Rhein–Main

Overview
- Service type: Fern D-Zug (D) (1953–1957) Trans Europ Express (TEE) (1957–1973)
- Status: Discontinued
- Locale: Netherlands Germany
- First service: 28 May 1953
- Last service: 27 May 1972
- Successor: TEE Van Beethoven
- Former operator(s): Deutsche Bundesbahn

Route
- Termini: Frankfurt am Main Dortmund / Amsterdam
- Distance travelled: 482 km
- Service frequency: Daily

Technical
- Track gauge: 1,435 mm (4 ft 8+1⁄2 in)
- Electrification: 1500 V DC (Netherlands) 15 kV 16,7 Hz (Germany)

= Rhein–Main (train) =

The Rhein–Main was an express train that linked Frankfurt am Main with Dortmund in Germany and later with Amsterdam in the Netherlands. The train was named after the two rivers, the Rhine and the Main, that join west of Frankfurt. For most of its life, it was a Trans Europ Express (TEE).

==F-Zug==
The Rhein–Main was launched in May 1953 as train number F 31 northbound and F 32 southbound. The service was operated by Deutsche Bundesbahn (German Federal Railways) with DB Class VT 08|Class VT 08 diesel multiple units.

==Trans Europ Express==
On 2 June 1957, the Rhein–Main was one of the initial TEE services. The rolling stock was given TEE signage on front but the use of VT 08 continued for a few months, because the German TEE trainsets planned for it were not available for the Rhein–Main until 1 December 1957. With the start of the TEE network the northern terminus was changed from Dortmund to Amsterdam, and the Cologne – Dortmund portion of the Rhein–Main became part of the TEE Saphir. During the summer of 1958 and the winter of 1958–59 the Rhein–Main and Saphir ran coupled between Frankfurt and Cologne after the Saphirs eastern terminus was changed from Dortmund to Frankfurt. After 31 May 1959, the Saphir, using the east bank of the Rhine, and the Rhein–Main using the west bank of the Rhine calling at the West-German capital Bonn, ran as separate trains again.

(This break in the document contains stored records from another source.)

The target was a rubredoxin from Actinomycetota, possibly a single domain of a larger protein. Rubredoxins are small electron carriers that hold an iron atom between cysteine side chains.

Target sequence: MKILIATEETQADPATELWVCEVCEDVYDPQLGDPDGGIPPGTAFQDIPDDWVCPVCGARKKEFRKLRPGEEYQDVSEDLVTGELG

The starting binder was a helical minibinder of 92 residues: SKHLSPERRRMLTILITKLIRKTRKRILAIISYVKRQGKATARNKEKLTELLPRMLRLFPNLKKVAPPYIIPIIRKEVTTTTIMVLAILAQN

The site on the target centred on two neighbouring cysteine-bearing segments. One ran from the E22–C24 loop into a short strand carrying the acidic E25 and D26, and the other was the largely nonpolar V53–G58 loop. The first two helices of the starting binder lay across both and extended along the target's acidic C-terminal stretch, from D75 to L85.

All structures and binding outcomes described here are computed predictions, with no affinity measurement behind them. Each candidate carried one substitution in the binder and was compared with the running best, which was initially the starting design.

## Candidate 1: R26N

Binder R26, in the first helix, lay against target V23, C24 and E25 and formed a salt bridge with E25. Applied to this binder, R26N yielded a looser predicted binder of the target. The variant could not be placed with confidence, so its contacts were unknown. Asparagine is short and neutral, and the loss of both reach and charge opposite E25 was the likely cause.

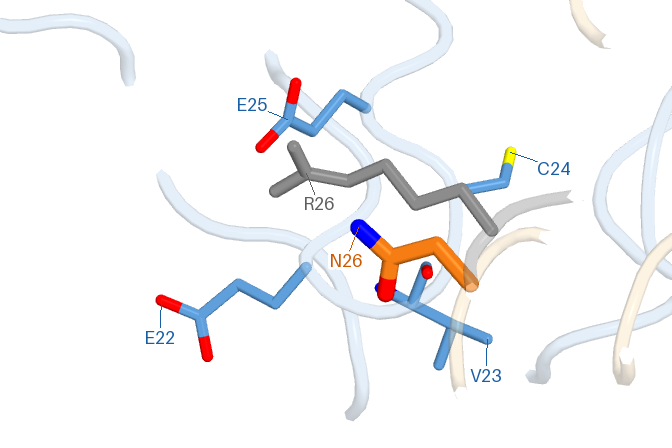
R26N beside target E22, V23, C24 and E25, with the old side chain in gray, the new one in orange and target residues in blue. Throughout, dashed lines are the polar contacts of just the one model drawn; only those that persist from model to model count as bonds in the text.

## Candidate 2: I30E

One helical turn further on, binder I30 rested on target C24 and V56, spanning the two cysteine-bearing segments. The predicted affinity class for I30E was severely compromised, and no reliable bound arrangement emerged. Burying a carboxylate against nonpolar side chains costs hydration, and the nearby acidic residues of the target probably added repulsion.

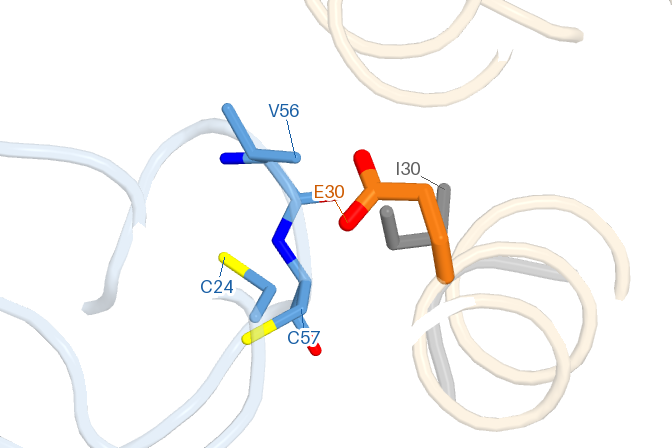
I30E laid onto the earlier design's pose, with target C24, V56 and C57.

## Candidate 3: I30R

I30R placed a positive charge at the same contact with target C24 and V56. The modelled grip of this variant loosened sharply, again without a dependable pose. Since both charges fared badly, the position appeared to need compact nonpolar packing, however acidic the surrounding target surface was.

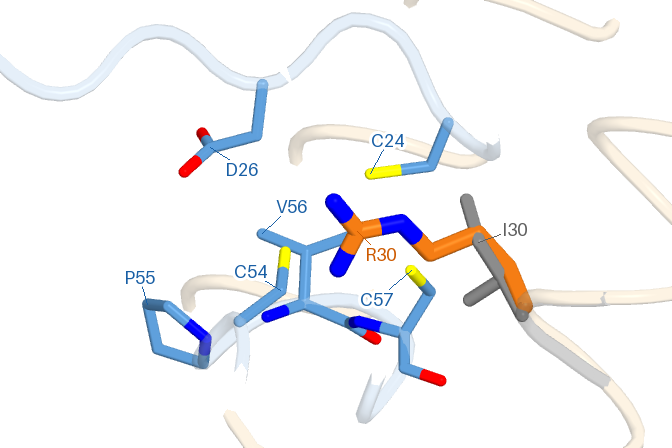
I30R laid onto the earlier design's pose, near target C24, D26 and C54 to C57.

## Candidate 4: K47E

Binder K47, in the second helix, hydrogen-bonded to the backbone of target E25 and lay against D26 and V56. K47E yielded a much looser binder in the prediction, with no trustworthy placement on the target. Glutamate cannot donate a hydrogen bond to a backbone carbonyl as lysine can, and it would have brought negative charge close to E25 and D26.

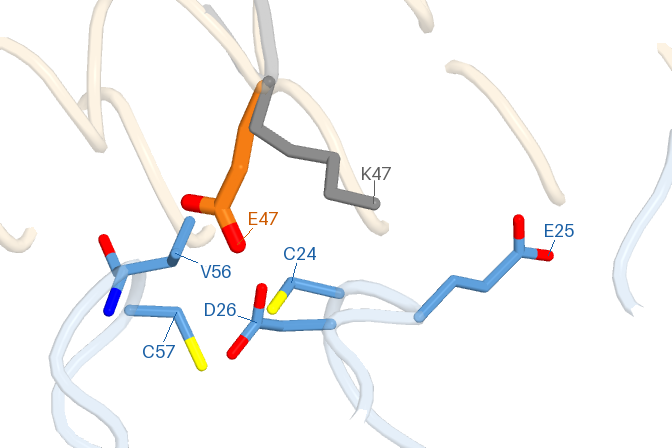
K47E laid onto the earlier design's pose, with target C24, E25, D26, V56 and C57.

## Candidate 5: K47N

On 28 May 1967, the Oberhausen–Arnhem railway electrification works were completed and Rhein–Main's rolling stock was replaced by electric-locomotive-hauled trains. Because of poor loading figures on the evening service between Bonn and Frankfurt the southbound service was shortened to Bonn on 26 September 1971. The northbound route continued to start in Frankfurt. On 28 May 1972, the service was renamed TEE Van Beethoven.